Considérés comme les pionniers du deep learning par VentureBeat, les chercheurs comparent l’apprentissage profond au fonctionnement neuronal des animaux, y compris celui de l’être humain. Bien qu’ils relèvent des différences majeures, ils affirment que les objectifs actuels sont de tendre vers une réplique de ces cerveaux vivants. Cela sous-entend que les modèles de deep learning vont vers moins d’intervention humaine.

Le deep learning est comme le petit frère du machine learning, appelé en français apprentissage automatique. Et le machine learning, celui de l’IA symbolique. Ces trois notions permettent de faire des programmes d’IA, un terme désignant plusieurs concepts.

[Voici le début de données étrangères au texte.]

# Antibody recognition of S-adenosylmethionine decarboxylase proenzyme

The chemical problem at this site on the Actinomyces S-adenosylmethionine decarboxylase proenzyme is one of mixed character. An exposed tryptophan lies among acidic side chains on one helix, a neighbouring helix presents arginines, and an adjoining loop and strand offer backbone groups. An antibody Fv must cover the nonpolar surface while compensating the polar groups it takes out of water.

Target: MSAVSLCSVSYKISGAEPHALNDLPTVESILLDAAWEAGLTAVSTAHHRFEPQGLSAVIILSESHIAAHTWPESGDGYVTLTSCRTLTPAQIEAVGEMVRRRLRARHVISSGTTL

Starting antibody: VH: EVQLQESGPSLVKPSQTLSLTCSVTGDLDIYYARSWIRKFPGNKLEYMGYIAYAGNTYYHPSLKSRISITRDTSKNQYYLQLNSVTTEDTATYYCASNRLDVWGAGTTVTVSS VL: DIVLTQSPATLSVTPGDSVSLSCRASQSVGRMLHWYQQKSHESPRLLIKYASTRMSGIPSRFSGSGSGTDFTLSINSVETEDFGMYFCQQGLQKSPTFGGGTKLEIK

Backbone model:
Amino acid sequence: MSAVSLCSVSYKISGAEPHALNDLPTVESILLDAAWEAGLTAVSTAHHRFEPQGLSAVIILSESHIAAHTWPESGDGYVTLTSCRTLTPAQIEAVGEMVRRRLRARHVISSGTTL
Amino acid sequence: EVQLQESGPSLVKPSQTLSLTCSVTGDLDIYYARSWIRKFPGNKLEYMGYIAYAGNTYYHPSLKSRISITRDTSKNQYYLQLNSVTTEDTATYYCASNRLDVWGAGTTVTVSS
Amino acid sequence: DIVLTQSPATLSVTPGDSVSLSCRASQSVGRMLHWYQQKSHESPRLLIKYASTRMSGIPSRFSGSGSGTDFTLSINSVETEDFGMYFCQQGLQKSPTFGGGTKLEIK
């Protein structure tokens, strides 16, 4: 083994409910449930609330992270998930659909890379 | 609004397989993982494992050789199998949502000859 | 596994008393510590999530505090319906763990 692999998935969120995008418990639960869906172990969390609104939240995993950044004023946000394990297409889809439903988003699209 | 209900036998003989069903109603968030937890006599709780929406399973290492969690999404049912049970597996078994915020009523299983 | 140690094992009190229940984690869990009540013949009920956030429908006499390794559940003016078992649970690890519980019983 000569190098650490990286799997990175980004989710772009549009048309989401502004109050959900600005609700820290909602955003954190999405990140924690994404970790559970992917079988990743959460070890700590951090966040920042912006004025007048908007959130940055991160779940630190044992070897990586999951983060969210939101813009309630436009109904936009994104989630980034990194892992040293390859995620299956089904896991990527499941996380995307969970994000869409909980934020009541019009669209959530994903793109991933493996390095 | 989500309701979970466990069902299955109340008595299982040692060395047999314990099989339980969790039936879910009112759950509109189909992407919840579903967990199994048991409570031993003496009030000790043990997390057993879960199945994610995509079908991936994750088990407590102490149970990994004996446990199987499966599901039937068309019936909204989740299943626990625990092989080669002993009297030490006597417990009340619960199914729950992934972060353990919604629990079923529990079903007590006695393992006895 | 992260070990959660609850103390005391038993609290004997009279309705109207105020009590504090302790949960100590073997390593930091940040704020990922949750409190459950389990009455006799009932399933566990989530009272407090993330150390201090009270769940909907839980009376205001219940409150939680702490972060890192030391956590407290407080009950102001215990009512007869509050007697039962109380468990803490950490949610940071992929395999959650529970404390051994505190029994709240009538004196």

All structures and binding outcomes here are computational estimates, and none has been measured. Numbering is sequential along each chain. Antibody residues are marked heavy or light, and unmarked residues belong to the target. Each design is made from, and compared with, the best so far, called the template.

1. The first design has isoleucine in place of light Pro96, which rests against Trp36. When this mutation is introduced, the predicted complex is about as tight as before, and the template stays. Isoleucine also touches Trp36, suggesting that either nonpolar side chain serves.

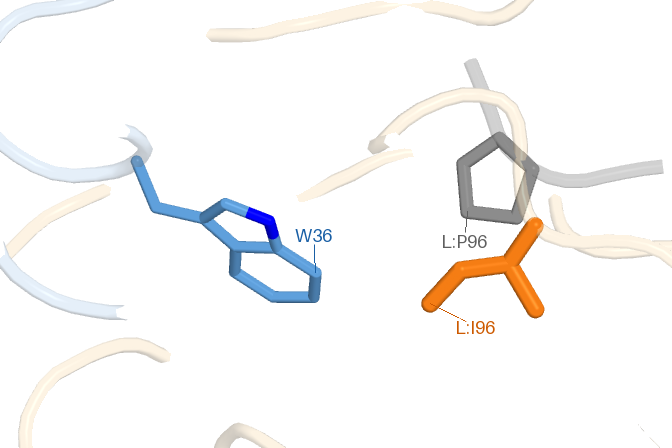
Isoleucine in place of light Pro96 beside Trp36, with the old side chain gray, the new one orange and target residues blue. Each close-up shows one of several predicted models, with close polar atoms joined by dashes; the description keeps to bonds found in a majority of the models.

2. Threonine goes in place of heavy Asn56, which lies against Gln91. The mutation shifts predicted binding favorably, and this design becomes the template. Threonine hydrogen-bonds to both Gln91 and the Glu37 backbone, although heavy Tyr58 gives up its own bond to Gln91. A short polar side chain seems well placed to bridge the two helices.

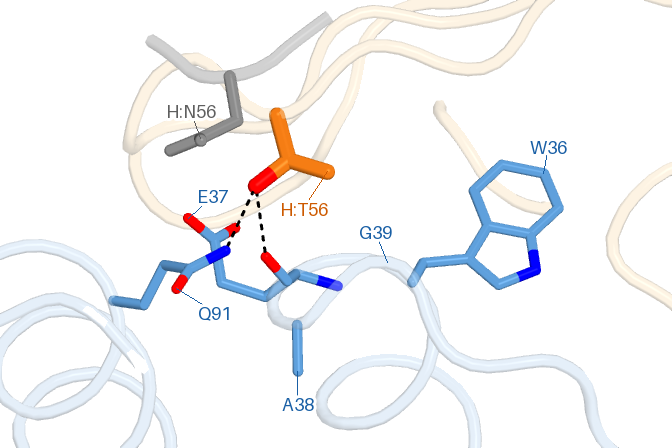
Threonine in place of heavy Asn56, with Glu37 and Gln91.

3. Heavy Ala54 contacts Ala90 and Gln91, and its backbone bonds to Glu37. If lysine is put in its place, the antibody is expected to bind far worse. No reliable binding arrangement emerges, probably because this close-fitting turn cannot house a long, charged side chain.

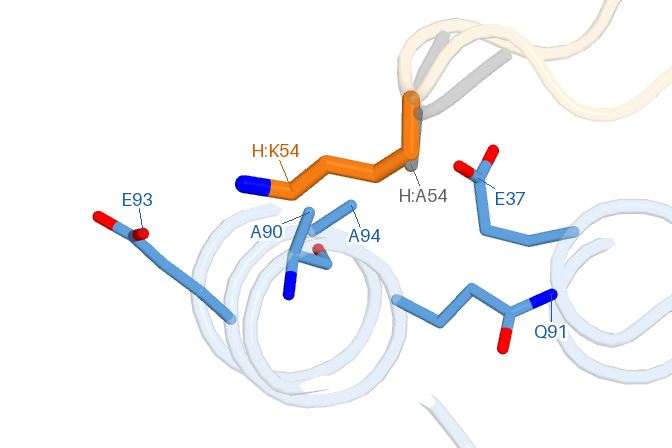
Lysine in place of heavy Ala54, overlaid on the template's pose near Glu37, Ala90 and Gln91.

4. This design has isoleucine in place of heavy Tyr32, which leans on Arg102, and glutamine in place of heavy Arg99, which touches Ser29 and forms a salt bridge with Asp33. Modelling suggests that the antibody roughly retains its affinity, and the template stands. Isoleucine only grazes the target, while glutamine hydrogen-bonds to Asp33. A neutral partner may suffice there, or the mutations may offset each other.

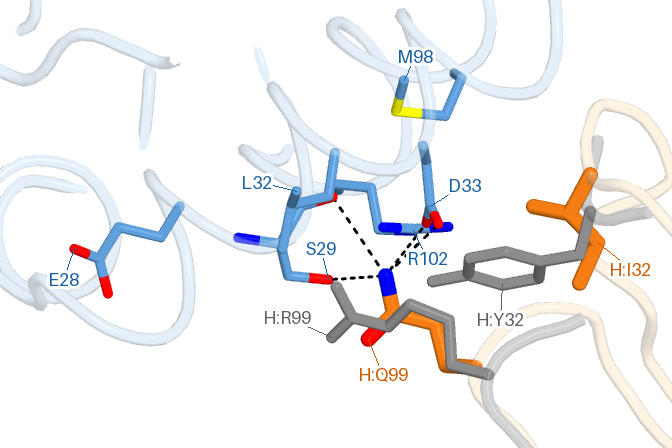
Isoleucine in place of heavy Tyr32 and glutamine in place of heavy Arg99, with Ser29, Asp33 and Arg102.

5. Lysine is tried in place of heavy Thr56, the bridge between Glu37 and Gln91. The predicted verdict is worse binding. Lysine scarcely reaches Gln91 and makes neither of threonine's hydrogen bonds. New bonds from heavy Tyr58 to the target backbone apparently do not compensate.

Avant d’entrer dans les détails, retour sur les termes principaux

L’IA symbolique désigne des techniques s’appuyant sur la manipulation de symboles pour stimuler des comportements humains dans un programme informatique. Son inconvénient réside dans l’incapacité de traiter des situations inconnues. L’IA symbolique nécessite des règles définies par avance et de l’intervention humaine.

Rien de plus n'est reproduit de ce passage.